(Source data begins)
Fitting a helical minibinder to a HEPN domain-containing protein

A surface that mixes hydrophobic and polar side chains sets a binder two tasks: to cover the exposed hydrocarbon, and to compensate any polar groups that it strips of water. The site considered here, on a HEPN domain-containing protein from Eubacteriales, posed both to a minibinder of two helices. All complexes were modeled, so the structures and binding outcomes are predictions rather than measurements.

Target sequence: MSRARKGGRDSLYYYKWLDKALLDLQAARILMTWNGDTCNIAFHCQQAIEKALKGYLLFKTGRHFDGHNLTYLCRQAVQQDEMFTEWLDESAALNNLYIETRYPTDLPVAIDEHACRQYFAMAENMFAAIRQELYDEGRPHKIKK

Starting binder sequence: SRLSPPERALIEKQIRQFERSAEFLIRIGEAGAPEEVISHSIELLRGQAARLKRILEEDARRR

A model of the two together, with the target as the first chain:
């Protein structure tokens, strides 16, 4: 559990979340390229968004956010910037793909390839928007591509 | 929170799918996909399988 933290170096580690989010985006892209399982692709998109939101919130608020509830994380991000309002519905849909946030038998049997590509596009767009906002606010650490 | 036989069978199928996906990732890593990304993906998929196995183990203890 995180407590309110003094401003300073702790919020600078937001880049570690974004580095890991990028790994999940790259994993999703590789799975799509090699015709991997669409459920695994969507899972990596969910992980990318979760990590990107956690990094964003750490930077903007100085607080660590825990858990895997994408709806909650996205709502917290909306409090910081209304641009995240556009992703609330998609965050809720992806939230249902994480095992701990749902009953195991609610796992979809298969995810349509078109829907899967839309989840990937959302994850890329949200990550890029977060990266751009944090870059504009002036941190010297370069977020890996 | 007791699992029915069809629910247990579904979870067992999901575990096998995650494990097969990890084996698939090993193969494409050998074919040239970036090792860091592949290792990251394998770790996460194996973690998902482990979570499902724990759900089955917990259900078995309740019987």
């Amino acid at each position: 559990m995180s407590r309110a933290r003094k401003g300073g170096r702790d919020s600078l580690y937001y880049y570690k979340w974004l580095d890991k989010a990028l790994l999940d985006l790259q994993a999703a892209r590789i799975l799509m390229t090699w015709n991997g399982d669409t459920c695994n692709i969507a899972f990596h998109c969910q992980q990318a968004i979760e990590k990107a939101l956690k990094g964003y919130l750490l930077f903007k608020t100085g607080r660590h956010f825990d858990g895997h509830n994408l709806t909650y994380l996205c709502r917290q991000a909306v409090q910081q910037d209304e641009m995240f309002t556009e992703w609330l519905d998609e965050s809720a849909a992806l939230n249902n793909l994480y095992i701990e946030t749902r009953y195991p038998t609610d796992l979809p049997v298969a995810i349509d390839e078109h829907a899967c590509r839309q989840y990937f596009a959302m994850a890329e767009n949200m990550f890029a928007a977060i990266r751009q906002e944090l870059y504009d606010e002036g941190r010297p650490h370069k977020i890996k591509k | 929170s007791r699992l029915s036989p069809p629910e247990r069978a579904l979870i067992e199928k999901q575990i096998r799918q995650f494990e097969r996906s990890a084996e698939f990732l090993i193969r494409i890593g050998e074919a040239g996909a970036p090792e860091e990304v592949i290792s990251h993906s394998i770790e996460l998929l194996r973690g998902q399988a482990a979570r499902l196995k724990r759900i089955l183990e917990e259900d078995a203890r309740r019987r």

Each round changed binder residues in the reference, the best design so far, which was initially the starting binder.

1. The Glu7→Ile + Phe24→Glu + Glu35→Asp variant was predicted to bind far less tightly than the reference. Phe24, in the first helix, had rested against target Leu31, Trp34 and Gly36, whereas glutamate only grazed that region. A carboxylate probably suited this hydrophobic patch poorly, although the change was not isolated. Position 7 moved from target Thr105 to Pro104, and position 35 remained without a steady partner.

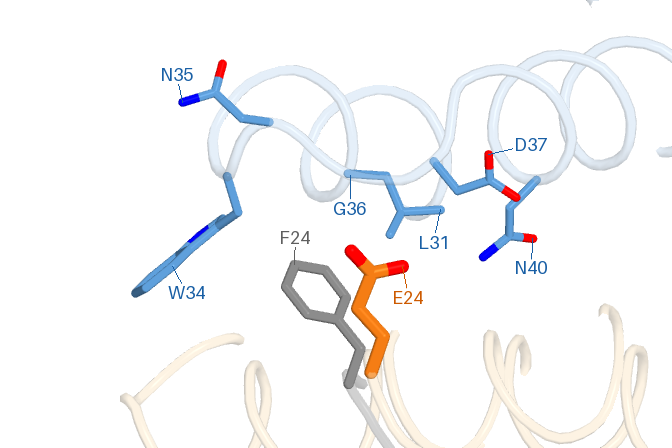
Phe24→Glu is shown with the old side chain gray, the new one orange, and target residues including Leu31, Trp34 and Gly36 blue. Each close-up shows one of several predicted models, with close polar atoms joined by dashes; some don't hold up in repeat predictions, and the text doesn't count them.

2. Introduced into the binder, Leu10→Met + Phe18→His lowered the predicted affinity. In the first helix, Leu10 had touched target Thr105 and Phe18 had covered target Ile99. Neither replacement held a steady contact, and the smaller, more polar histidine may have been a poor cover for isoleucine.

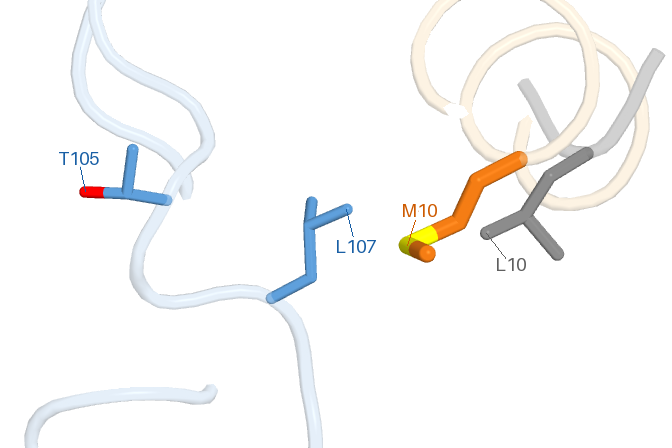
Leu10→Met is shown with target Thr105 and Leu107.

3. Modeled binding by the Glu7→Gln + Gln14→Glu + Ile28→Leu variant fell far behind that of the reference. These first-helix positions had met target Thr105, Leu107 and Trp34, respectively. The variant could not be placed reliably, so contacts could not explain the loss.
(Source data ends)
# Work required
Transcribe exactly the lines that go from the one holding "Each round changed" through the last line of the entries, both included, and nothing besides them. Do not include any pictures.

# Exercise output
Each round changed binder residues in the reference, the best design so far, which was initially the starting binder.

1. The Glu7→Ile + Phe24→Glu + Glu35→Asp variant was predicted to bind far less tightly than the reference. Phe24, in the first helix, had rested against target Leu31, Trp34 and Gly36, whereas glutamate only grazed that region. A carboxylate probably suited this hydrophobic patch poorly, although the change was not isolated. Position 7 moved from target Thr105 to Pro104, and position 35 remained without a steady partner.

Phe24→Glu is shown with the old side chain gray, the new one orange, and target residues including Leu31, Trp34 and Gly36 blue. Each close-up shows one of several predicted models, with close polar atoms joined by dashes; some don't hold up in repeat predictions, and the text doesn't count them.

2. Introduced into the binder, Leu10→Met + Phe18→His lowered the predicted affinity. In the first helix, Leu10 had touched target Thr105 and Phe18 had covered target Ile99. Neither replacement held a steady contact, and the smaller, more polar histidine may have been a poor cover for isoleucine.

Leu10→Met is shown with target Thr105 and Leu107.

3. Modeled binding by the Glu7→Gln + Gln14→Glu + Ile28→Leu variant fell far behind that of the reference. These first-helix positions had met target Thr105, Leu107 and Trp34, respectively. The variant could not be placed reliably, so contacts could not explain the loss.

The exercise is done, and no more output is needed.